Là on comprenait que le débat qui allait suivre serait de haute volée sur un sujet profond, qu’on allait se coucher tard avec des millions de questions dans la tête et que le monde serait encore un peu plus compliqué le lendemain matin.
C’était « Les dossiers de l’écran ». Mais pas notre sujet du jour.
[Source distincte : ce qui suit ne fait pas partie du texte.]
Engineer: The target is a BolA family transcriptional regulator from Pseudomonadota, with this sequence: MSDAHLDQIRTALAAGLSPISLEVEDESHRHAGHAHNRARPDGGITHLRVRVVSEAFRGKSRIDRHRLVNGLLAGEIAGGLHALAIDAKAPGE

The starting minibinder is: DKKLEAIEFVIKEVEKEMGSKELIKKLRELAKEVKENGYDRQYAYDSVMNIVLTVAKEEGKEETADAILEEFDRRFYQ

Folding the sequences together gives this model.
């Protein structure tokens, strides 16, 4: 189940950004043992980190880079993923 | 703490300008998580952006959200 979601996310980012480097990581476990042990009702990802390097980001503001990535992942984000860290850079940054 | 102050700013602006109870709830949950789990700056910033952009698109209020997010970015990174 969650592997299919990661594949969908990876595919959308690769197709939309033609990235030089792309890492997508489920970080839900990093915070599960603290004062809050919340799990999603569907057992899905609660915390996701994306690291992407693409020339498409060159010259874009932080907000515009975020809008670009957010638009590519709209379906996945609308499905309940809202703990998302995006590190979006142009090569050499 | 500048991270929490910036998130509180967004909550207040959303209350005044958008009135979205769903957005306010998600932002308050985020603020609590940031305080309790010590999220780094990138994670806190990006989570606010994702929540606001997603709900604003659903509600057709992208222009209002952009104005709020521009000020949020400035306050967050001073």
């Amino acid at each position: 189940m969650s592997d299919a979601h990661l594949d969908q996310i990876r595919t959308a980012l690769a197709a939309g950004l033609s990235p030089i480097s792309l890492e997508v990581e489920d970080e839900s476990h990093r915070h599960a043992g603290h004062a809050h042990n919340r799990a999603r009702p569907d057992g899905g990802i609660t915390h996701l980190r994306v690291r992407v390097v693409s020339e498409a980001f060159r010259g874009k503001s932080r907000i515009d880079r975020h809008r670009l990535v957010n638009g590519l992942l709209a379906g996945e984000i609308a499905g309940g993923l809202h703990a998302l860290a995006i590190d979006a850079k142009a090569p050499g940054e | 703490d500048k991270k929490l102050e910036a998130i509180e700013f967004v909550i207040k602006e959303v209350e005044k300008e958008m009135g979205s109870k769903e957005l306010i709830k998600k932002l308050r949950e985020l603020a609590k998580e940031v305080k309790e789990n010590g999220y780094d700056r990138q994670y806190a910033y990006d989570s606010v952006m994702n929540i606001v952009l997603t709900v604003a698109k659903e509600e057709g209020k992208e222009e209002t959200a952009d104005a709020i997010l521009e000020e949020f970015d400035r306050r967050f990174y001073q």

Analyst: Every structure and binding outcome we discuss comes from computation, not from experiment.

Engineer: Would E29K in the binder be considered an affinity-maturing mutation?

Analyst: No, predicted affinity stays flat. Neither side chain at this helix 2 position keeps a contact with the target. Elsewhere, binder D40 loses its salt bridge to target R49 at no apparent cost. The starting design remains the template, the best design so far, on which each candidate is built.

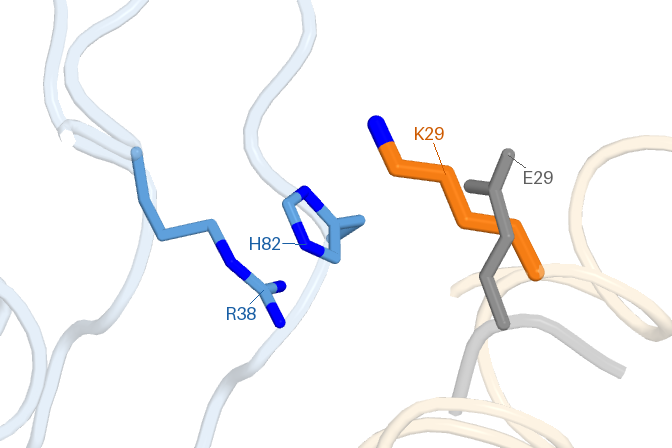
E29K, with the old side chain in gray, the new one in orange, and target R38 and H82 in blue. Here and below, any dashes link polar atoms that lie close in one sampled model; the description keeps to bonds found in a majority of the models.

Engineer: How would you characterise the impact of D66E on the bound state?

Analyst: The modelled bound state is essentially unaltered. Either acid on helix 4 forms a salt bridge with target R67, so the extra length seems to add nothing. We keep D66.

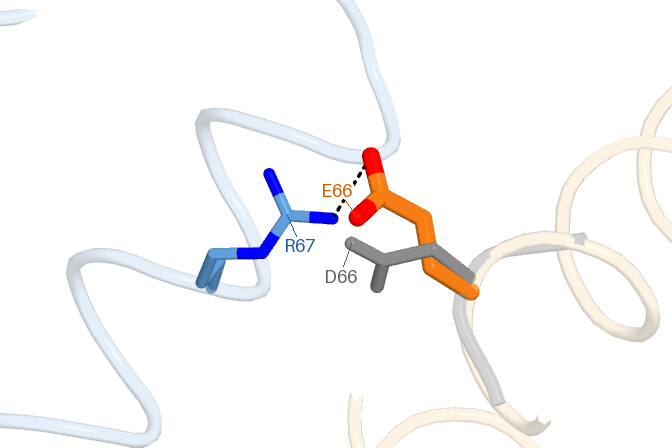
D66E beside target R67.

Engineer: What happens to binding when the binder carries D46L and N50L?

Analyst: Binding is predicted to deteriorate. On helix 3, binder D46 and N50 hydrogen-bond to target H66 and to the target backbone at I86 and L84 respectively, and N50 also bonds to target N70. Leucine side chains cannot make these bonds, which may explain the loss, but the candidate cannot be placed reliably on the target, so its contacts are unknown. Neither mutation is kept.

Tout au long des dossiers en question surgissait un propos qui semblait codifié et qui prenait la forme de trois lettres séquencées suivies d’un chiffre répété. SVP 11 11. Pour le béotien on pouvait penser à un top pour je ne sais quelle opération plus ou moins clandestine ou secrète, un truc du genre « Tora Tora Tora »² ou « Les sanglots longs des violons de l’automne, blessent mon cœur d’une langueur monotone »³, mais en fait rien de ça. SVP 11 11 était un numéro de téléphone qui permettait au téléspectateur de donner son avis ! L’ancêtre du 2.0 en quelque sorte.
Par le truchement de la voix grave de Guy Darbois, SVP 11 11 nous faisait savoir ce que pensaient les gens. Et c’est qu’ils y allaient ces gens. Des fois ils balançaient, des fois ils se fâchaient, des fois ils dénonçaient ! Elles devaient en entendre des vertes et des pas mûres les standardistes que l’on apercevait s’agiter derrière le synthétique Guy (c’était un peu le concept des Claudettes appliqué à la téléphonie, peut-être un peu sexiste mais on est à l’époque surannée et les femmes peuvent voter depuis peu…) en charge de nous donner la substantifique moelle de la pensée populaire. Tout au long du débat on allait « faire un détour au standard retrouver Guy Darbois » et SVP 11 11 revenait porter ses coups de boutoir plus ou moins éclairés. SVP 11 11 par ci, SVP 11 11 par là, une vraie mantra.
Il m’a fallu de très nombreuses années pour piger comment on pouvait composer SVP 11 11. 11, 11 je voyais bien sur le cadran du téléphone mais S, V et P, mystère et boule de gomme. S c’était 7, V c’était 8 et P c’était 7; oui jeune freluquet iPhonisé, les chiffres du cadran valaient aussi des lettres, trois par unité exactement sauf pour le 1 qui n’en avait aucun et le 0 qui disait O et Q. SVP 11 11 était donc le 787 11 11. Il deviendrait plus tard le 47 87 11 11 et encore plus tard le 01 47 87 11 11.
SVP 11 11 n’était pas qu’un standard d’émission de télé. Le numéro avait été créé en 1935 (année surannée) par le ministre des PTT pour désengorger les services de renseignements des administrations, une idée de génie dans une France déjà engoncée dans son mythique carcan administratif désormais producteur d’une profondeur insondable de pages Internet.
SVP 11 11 s’est peu à peu transformé laissant sa mue à l’époque surannée et perdant tout le sens de son code peu secret. Désormais pour l’appeler on pianote 0811 460 556. Tout fout le camp.